Importantly, incorporation of B. bassiana into polymer matrices did not impair fungal infectivity. Both COS- and HEC-based formulations retained high levels of biological activity, supporting the feasibility of matrix-assisted delivery systems. Similar findings have been reported in formulation studies demonstrating that encapsulation or polymer-based carriers can preserve microbial viability while improving handling and application properties [27]. Nevertheless, under the short-term laboratory conditions applied here, none of the formulations exceeded the efficacy of the unformulated suspension. This indicates that, in such conditions, mortality is primarily driven by fungal virulence rather than formulation effects, a pattern also observed in other microbial pesticide studies [28].

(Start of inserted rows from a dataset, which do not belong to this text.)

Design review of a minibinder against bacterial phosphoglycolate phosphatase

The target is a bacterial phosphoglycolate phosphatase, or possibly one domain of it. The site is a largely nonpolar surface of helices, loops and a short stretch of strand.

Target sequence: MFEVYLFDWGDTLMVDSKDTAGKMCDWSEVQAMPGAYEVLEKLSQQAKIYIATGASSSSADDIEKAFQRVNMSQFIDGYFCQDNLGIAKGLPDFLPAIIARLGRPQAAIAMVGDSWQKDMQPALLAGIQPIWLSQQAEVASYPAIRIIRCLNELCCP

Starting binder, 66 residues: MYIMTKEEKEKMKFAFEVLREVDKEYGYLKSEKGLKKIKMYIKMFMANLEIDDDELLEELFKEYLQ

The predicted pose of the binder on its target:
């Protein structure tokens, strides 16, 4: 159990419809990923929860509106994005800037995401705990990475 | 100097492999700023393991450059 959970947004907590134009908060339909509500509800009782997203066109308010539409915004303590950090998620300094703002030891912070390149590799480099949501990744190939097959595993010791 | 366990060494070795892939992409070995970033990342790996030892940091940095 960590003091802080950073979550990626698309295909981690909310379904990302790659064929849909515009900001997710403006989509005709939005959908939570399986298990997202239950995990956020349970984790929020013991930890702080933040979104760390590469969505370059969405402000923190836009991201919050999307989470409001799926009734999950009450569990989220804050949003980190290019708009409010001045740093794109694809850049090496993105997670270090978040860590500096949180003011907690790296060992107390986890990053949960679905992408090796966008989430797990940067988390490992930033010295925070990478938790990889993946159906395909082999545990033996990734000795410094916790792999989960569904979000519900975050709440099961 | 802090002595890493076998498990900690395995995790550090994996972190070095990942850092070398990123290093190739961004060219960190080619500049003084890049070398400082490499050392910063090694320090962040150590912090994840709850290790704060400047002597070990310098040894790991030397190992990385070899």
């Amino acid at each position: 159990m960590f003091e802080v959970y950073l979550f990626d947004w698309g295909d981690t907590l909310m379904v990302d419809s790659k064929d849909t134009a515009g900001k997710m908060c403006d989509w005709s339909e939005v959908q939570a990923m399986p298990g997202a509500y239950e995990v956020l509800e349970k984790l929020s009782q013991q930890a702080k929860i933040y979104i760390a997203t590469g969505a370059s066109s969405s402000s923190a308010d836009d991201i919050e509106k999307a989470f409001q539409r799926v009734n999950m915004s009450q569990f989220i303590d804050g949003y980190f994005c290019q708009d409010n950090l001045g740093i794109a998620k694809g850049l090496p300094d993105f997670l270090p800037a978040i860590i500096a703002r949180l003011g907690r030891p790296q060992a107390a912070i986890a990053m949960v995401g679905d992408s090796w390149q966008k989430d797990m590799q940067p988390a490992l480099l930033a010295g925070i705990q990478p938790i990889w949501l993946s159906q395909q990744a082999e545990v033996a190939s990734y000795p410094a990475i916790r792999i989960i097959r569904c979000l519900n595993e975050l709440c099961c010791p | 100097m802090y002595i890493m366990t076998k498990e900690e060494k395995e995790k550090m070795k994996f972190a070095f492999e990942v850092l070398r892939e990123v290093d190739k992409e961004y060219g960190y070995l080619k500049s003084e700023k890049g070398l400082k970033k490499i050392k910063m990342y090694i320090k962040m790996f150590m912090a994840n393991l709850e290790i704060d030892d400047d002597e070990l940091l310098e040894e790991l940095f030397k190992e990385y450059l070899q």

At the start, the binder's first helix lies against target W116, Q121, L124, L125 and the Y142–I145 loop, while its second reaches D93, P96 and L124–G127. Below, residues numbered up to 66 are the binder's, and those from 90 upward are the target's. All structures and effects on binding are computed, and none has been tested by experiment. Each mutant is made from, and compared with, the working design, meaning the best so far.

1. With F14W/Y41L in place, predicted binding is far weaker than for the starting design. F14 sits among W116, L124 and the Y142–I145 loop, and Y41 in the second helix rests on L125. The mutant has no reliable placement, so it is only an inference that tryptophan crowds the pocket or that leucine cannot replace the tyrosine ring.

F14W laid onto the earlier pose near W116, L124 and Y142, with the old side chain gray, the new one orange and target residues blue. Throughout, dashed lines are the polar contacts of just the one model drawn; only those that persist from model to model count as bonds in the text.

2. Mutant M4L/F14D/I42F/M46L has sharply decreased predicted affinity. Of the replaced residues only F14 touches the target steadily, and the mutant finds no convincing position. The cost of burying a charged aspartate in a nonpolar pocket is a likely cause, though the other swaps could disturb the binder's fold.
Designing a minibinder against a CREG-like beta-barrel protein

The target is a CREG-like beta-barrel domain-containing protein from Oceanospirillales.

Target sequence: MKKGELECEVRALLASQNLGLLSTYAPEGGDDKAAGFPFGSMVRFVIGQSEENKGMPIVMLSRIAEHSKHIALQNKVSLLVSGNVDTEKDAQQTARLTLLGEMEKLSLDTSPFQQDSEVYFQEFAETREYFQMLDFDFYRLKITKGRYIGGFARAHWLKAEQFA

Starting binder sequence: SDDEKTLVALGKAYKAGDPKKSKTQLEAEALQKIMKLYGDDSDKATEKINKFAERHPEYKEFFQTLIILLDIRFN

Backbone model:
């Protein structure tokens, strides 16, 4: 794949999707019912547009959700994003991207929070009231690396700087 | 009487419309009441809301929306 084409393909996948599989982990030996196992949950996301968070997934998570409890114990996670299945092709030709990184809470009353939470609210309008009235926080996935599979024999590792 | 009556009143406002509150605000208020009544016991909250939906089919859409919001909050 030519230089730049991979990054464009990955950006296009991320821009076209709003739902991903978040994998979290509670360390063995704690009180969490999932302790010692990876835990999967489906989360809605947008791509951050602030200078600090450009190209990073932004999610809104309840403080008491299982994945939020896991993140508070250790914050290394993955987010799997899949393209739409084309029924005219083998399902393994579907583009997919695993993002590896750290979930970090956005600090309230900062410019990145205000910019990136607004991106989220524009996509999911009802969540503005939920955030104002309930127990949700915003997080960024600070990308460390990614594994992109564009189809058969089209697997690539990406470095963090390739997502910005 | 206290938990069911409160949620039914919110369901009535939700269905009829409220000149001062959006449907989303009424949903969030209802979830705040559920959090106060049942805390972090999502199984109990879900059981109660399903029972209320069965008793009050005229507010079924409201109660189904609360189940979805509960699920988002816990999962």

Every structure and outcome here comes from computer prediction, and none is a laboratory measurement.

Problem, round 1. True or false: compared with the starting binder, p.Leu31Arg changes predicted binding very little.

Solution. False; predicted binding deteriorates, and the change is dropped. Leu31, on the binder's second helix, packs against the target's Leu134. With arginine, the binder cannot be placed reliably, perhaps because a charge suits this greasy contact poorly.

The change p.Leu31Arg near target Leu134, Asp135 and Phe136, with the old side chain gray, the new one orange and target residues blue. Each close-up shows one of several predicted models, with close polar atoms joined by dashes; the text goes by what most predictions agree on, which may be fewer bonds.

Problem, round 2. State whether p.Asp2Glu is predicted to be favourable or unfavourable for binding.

Among the tested systems, COS-based formulations generally showed performance closer to that of the unformulated fungus than HEC-based systems. This may be related to physicochemical properties such as film-forming capacity or adhesion to leaf surfaces, which could influence conidial distribution and retention. However, these mechanisms were not directly measured and should be considered as hypotheses for future investigation. A key limitation of this study is that it was conducted under controlled laboratory conditions over a short observation period. Environmental stress factors such as UV radiation, rainfall, and fluctuating temperature were not included, although they are known to affect fungal persistence and efficacy. Consequently, the practical advantages of polymer-based formulations, such as improved protection and retention, ay become more evident under greenhouse or field conditions. Future work should therefore focus on field validation, storage stability, persistence on plant surfaces, and interactions with environmental factors. Such studies will be essential to fully assess the formulation potential of these systems.

5. Conclusions

The present study demonstrates that Beauveria bassiana strain 730 is a promising biological control candidate against early developmental stages of Aleyrodes proletella under laboratory conditions. The fungus induced substantial mortality in both eggs and nymphs within three days after treatment and performed comparably to the commercial reference product Naturalis^®. Incorporation of fungal conidia into biodegradable polymer matrices based on chitooligosaccharide (COS) and 2-hydroxyethyl cellulose (HEC) did not impair fungal activity. Several formulated variants maintained efficacy levels close to that of the unformulated suspension, indicating that these materials are suitable carrier systems for fungal propagules. Among the tested matrices, COS-based formulations showed the most favorable overall performance. Polymer-only treatments produced moderate effects, suggesting that their primary role is supportive rather than directly insecticidal. The results highlight that fungal virulence is the principal determinant of mortality, whereas formulation strategy influences delivery and application performance. Further research is required to evaluate storage stability, environmental persistence, and field efficacy in order to support the practical implementation of these formulations within integrated pest management programs.